BDD is estimated to affect one to two per cent of the population. Individuals with BDD engage with time-consuming compulsive behaviors such as mirror-checking, applying make-up to camouflage and seeking reassurance about their appearance.

Professor Keith Laws, Professor of Cognitive Neuropsychology at the University of Hertfordshire said of people with BDD; "often they are attractive individuals who focus negatively on specific features of their own body, especially their face. Indeed, up to 15% of people who seek cosmetic surgery meet the criteria for a BDD diagnosis.”

But there are other interesting characteristics of people with this mental health disorder.

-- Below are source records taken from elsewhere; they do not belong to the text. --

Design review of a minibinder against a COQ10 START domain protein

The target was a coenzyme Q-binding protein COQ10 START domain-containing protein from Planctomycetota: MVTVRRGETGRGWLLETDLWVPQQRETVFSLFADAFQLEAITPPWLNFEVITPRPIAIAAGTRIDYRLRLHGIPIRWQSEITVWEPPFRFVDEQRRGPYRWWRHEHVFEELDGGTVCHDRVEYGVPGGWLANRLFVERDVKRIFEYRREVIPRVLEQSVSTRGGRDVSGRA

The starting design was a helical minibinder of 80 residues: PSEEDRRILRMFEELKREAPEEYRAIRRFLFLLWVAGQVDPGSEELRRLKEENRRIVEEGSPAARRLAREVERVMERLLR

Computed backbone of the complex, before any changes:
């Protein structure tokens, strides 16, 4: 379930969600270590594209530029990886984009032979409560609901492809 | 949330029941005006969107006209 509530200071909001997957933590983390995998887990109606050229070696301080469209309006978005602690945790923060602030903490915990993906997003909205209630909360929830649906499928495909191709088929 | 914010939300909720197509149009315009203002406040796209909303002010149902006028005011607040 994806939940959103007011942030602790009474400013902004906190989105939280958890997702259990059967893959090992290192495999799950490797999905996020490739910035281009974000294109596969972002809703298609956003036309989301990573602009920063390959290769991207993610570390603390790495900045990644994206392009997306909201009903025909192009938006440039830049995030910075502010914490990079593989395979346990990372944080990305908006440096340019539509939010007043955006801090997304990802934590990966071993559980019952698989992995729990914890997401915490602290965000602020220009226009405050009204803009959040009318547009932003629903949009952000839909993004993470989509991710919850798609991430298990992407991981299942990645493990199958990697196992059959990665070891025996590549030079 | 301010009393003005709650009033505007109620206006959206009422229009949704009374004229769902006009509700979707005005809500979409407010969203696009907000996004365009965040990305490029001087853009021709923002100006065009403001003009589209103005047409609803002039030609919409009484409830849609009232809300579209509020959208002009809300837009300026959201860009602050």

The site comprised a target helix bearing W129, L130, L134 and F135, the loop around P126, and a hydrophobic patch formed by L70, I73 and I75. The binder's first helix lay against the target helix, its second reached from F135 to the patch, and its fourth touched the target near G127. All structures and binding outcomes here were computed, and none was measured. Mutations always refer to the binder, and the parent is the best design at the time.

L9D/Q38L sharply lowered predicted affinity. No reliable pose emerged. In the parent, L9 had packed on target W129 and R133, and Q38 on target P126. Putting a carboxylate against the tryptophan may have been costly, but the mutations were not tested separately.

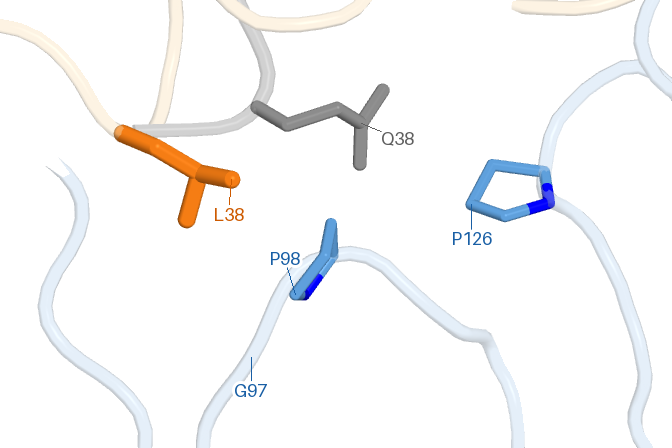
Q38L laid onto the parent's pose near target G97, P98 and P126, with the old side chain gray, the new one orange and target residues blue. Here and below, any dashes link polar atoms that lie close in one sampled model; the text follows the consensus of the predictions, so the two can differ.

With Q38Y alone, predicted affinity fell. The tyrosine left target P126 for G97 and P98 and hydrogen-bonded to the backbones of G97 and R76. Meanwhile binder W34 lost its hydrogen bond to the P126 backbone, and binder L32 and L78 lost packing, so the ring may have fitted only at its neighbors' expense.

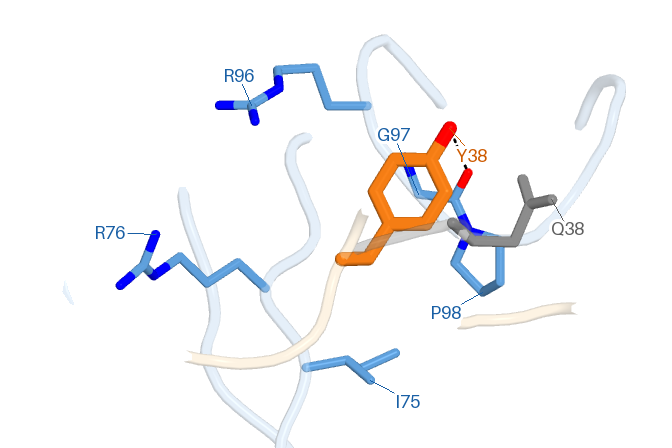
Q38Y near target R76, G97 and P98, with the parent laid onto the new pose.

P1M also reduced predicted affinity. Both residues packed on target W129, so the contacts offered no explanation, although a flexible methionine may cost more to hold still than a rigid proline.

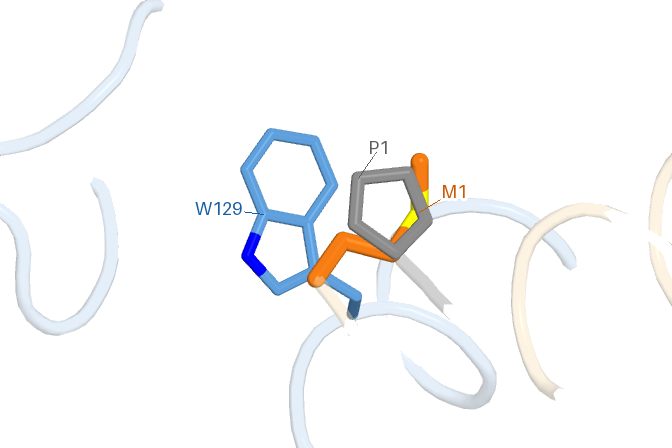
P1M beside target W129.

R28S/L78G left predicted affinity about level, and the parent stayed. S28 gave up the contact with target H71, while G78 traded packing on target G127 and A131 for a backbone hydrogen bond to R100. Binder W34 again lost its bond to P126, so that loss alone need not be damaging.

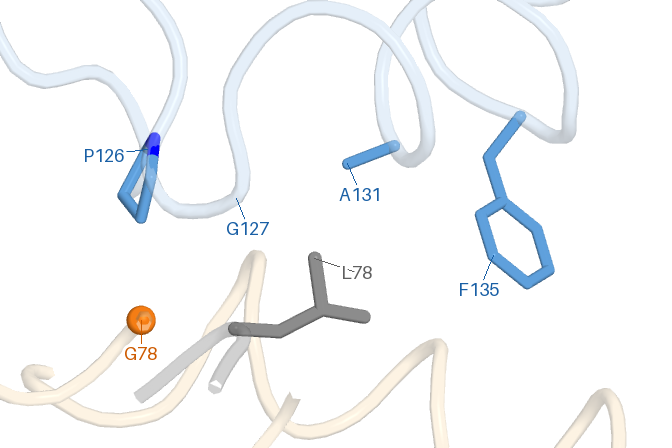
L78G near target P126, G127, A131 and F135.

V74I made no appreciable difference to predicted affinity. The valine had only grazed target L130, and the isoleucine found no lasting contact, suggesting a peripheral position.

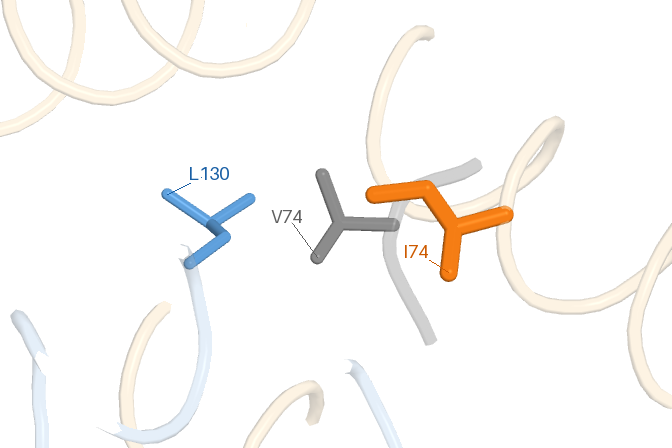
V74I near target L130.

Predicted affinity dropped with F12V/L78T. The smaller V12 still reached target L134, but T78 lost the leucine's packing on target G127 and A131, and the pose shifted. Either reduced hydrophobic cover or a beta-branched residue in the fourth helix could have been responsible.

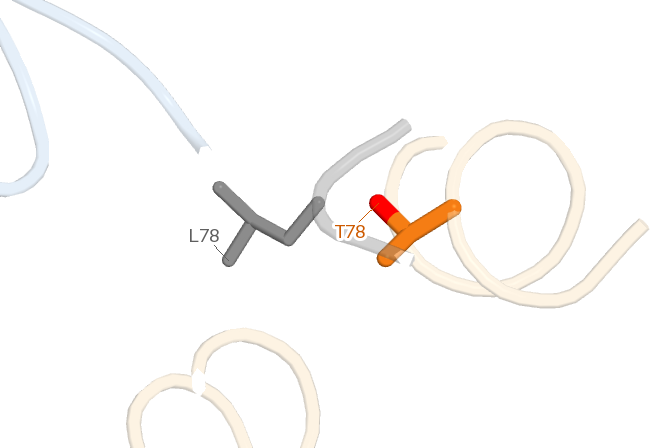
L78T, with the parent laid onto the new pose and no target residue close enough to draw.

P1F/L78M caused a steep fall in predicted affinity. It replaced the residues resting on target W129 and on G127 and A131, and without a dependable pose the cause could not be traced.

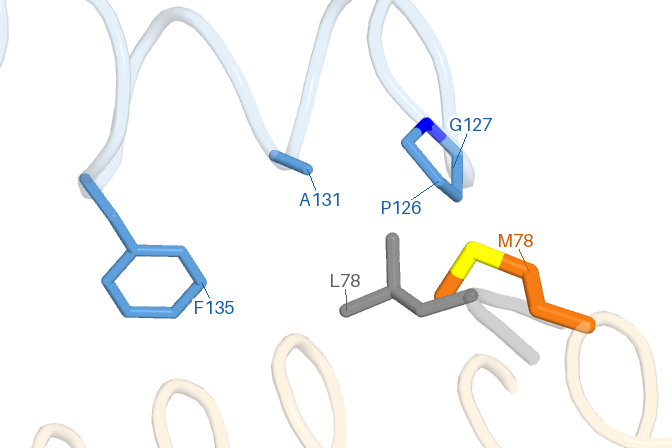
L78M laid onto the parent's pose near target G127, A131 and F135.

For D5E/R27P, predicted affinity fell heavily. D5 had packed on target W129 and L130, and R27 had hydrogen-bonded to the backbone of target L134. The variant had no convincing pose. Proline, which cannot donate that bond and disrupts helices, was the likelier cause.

Individuals with BDD cannot accurately detect negative facial emotions; but they have an amazing ability to recognize famous faces - if they are upside-down.


Can you recognize this face upside down too?  Probably. But Individuals with BDD are more likely to identify upside-down images of famous faces as they focus on individual features rather than process them as a whole. Credit: Image courtesy of Pete Souza and licensed under a Creative Commons Attribution 3.0 License.

Upside-down faces are difficult for most people to identify because we are used to processing faces as a whole, and obviously the right way up. Individuals with BDD process faces in a different way because they overly-focus on the individual facial features. The researchers found that because BDD patients focus on individual facial features rather than the whole face, this aids their ability to recognize inverted famous faces. For example, they may have spent a lot of time on David Beckham’s eyes or Angelina Jolie’s lips. By contrast, they have difficulty recognizing negative and threatening facial expressions as different because they may imagine that most other people are looking at them as critically as they view themselves. 

Laws and colleagues are now looking at whether the super-recognizer abilities of BDD patients may act as a marker for the disorder and whether this advantage exists to a milder form in the relatives of those with BDD.


To be published in the Journal of Obsessive-Compulsive and Related Disorders.